Alison Tash, April 2, 2015

Though my wedding involved new in-laws, best man, and lots of friends of my new family, I had a good friend as bridesmaid, one I’d known since we met six years earlier when she was my neighbor for a year in Princeton. Her parents, sister, and other friends of my parents were also familiar.

Because the rabbi, Ed, had taken time to get to know me and explain the Jewish traditions, the ceremony was warm and personal, and had a blend of traditions. In a typical Jewish ceremony, the couple drink wine from the same glass, before it is wrapped in a cloth, and the groom stamps on it, to signify permanence. We used a silver loving cup instead, called a quaich, which a family friend had given us, engraved with our initials. I still have it in my dining room.

My parents had a three-tier wedding cake shipped from Scotland–a dark fruit cake with fancy frosting. It keeps well, so that slices could be mailed to those who missed the wedding. Some people believe that if an unmarried woman sleeps with it under her pillow, she will dream of the man she will marry. There was also plenty of champagne.

Another non-traditional feature of the wedding was that I did not wear a white dress– I thought it would be too conspicuous. I was the opposite of a bridezilla. But I did have pretty pale gold shoes and a matching headpiece, which went with the big checks on the pale blue-gray dress.

I got more use from that dress than I would have from a bridal gown.

The rest of the day is a bit of a blur.

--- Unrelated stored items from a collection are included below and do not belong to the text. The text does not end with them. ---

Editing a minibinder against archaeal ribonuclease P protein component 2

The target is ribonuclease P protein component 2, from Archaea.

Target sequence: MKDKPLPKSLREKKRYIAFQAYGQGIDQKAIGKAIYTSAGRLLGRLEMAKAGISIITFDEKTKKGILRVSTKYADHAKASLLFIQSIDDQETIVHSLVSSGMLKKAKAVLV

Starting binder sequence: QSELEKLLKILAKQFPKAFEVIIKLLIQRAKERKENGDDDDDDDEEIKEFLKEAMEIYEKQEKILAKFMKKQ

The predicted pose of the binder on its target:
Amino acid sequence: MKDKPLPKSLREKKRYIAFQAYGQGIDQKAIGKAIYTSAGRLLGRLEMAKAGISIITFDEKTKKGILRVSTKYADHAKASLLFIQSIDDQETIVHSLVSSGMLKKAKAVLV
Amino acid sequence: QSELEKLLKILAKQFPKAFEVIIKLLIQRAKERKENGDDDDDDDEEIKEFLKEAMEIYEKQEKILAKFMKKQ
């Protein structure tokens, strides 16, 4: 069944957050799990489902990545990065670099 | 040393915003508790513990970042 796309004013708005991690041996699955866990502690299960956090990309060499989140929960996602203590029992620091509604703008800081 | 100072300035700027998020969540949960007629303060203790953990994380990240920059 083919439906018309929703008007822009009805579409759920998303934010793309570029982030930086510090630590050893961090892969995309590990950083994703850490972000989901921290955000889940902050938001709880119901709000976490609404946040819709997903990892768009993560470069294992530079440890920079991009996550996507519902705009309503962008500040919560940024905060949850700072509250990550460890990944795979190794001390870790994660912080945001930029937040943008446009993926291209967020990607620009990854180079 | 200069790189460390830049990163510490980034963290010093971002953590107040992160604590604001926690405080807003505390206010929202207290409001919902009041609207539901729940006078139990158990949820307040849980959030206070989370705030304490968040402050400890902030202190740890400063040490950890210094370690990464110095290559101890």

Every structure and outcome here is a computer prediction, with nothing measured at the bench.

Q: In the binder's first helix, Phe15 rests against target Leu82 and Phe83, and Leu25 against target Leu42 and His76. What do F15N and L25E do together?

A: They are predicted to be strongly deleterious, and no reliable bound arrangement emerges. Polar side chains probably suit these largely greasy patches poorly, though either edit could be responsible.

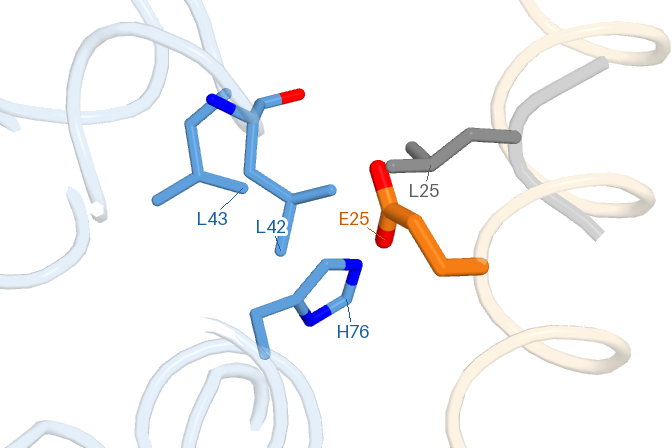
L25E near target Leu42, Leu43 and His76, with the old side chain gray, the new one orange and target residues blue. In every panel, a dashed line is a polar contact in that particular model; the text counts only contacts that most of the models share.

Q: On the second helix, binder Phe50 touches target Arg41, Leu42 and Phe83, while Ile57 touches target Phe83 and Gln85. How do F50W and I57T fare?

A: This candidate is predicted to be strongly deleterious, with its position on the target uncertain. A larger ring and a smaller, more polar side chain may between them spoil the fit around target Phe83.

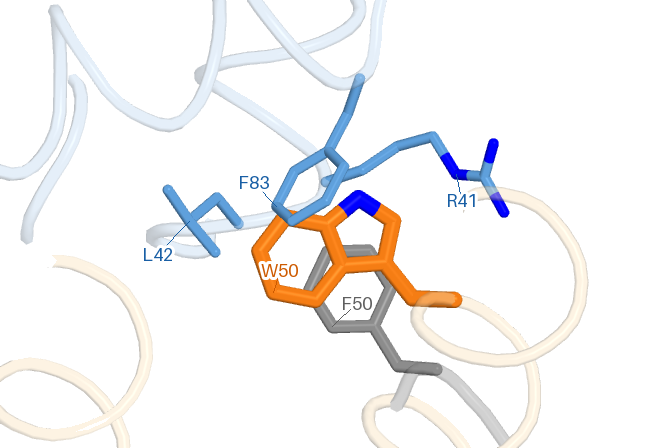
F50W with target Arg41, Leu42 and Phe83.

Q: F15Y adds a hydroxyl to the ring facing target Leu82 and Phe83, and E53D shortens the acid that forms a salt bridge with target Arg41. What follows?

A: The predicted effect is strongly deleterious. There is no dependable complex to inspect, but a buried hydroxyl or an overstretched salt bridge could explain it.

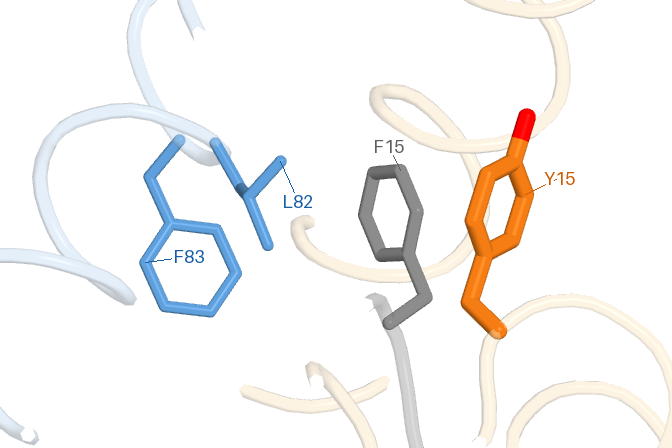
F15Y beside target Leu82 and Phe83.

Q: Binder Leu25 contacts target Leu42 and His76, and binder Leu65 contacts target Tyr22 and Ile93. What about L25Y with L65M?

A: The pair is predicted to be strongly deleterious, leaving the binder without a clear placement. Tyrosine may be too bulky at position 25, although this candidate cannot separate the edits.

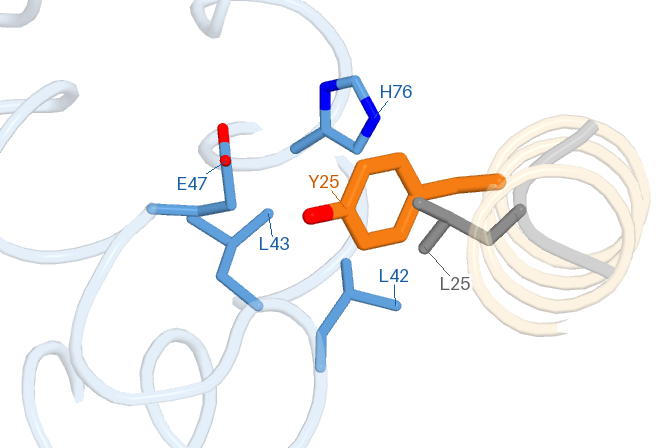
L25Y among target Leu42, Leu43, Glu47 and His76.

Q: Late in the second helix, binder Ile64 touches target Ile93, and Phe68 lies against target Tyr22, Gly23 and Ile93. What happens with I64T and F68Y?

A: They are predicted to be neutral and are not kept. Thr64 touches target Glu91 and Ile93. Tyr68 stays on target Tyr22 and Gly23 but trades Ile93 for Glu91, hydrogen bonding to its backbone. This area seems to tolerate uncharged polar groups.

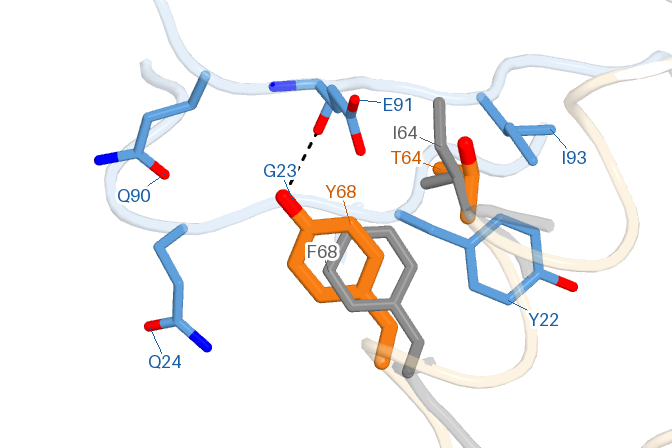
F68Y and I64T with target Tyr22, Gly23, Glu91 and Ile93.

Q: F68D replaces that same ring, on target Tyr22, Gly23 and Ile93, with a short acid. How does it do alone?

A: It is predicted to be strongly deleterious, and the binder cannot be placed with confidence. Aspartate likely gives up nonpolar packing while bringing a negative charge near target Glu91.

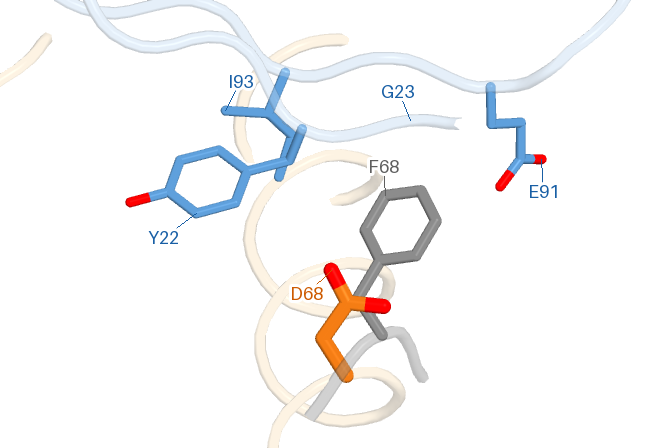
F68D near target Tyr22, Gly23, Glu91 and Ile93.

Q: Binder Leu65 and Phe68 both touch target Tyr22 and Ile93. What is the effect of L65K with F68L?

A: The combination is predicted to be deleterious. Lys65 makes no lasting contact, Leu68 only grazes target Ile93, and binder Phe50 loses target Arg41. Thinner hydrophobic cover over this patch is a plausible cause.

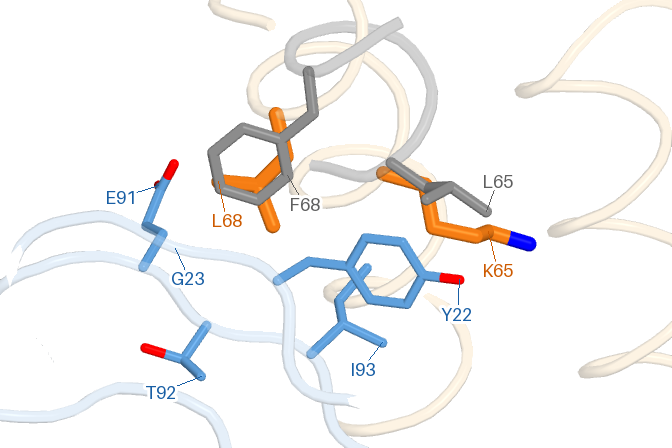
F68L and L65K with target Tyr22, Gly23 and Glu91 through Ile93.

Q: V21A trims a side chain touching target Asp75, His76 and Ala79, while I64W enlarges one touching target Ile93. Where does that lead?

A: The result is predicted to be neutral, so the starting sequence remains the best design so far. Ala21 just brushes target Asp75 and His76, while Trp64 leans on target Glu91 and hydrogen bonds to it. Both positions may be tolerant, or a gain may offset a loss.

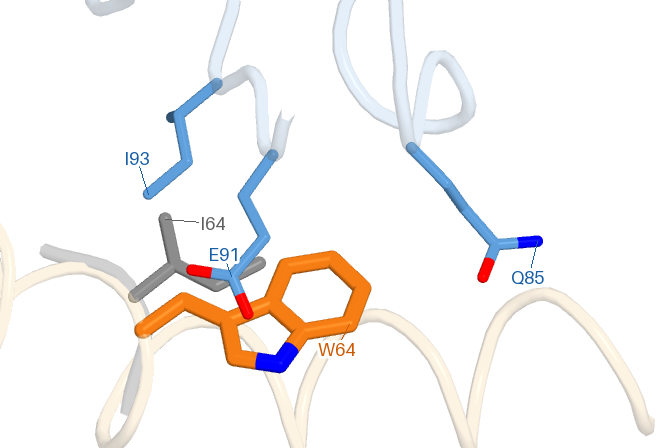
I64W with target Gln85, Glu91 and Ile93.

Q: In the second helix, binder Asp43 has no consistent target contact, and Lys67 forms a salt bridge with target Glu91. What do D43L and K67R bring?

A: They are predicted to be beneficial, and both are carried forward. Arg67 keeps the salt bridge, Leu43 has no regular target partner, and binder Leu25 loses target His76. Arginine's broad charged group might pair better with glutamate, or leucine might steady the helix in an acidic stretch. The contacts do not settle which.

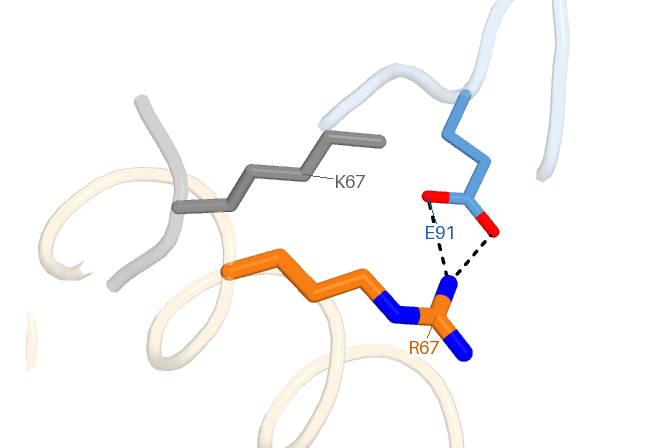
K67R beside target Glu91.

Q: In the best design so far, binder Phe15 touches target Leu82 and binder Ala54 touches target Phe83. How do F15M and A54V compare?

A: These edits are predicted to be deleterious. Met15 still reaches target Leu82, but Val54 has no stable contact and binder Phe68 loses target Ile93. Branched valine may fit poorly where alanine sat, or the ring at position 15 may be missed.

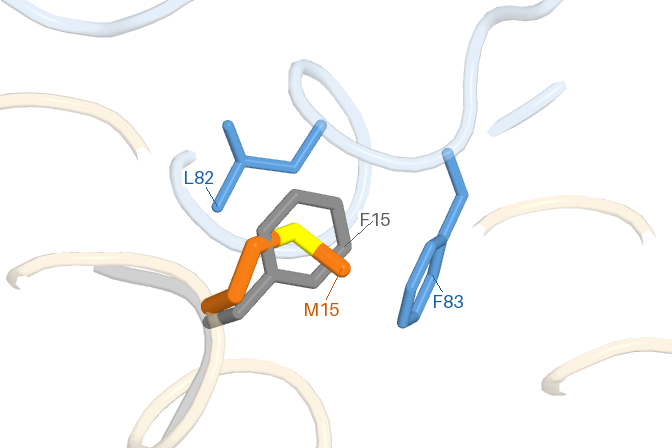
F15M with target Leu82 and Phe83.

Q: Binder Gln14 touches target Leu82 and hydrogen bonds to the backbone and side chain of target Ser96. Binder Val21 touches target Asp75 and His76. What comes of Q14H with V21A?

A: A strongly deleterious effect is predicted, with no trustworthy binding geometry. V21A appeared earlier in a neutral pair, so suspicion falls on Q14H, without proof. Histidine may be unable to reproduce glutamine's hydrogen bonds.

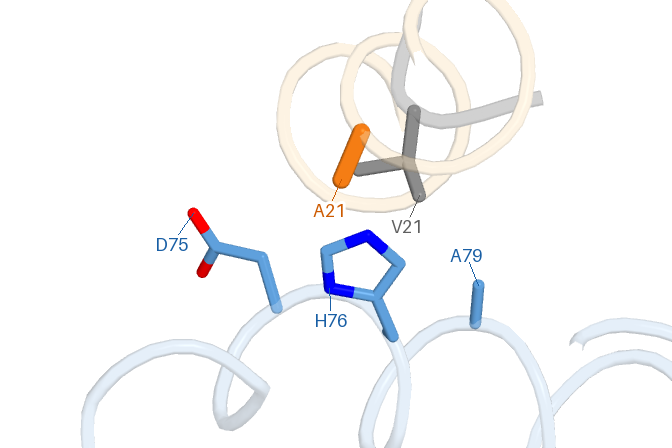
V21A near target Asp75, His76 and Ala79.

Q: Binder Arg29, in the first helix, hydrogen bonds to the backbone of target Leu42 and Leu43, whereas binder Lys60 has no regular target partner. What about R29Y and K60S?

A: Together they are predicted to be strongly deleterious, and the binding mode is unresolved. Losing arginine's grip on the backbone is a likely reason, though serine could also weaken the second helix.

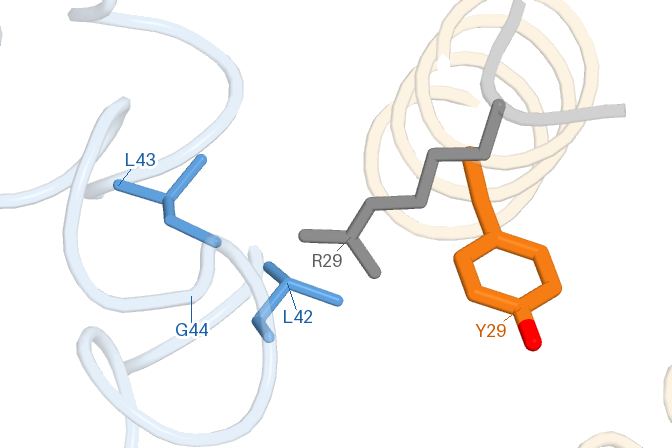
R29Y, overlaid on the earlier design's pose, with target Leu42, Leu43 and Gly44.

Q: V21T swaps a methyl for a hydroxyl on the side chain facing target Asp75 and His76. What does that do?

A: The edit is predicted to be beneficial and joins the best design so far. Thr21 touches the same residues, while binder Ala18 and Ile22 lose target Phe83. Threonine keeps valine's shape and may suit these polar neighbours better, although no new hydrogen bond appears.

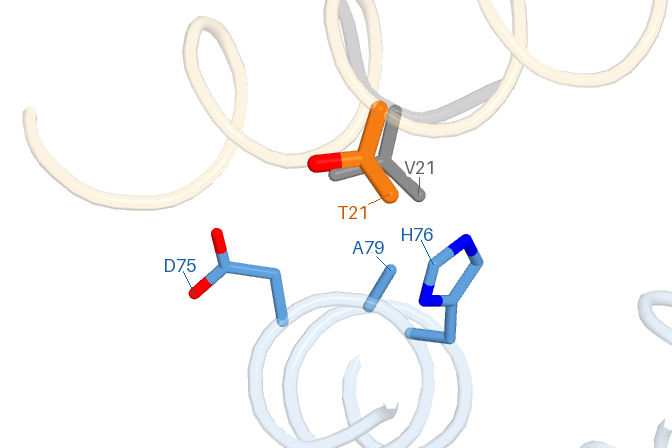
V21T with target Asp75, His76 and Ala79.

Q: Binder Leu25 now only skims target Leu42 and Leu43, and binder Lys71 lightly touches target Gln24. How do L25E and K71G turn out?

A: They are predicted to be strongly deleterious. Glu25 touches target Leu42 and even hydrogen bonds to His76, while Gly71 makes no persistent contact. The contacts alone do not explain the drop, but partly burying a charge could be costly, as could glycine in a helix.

At some point, my new husband retreated to the one air-conditioned room to chat with the rabbi and best man, while the champagne flowed, and I tried to catch the names of an army of curious strangers.

It was a relief to escape back to the basement apartment where we would live until we moved to Cambridge, Mass., in September.

It was a nice follow-up that when my bridesmaid married a couple of years later, she had the same rabbi preside, because she had liked our wedding so much.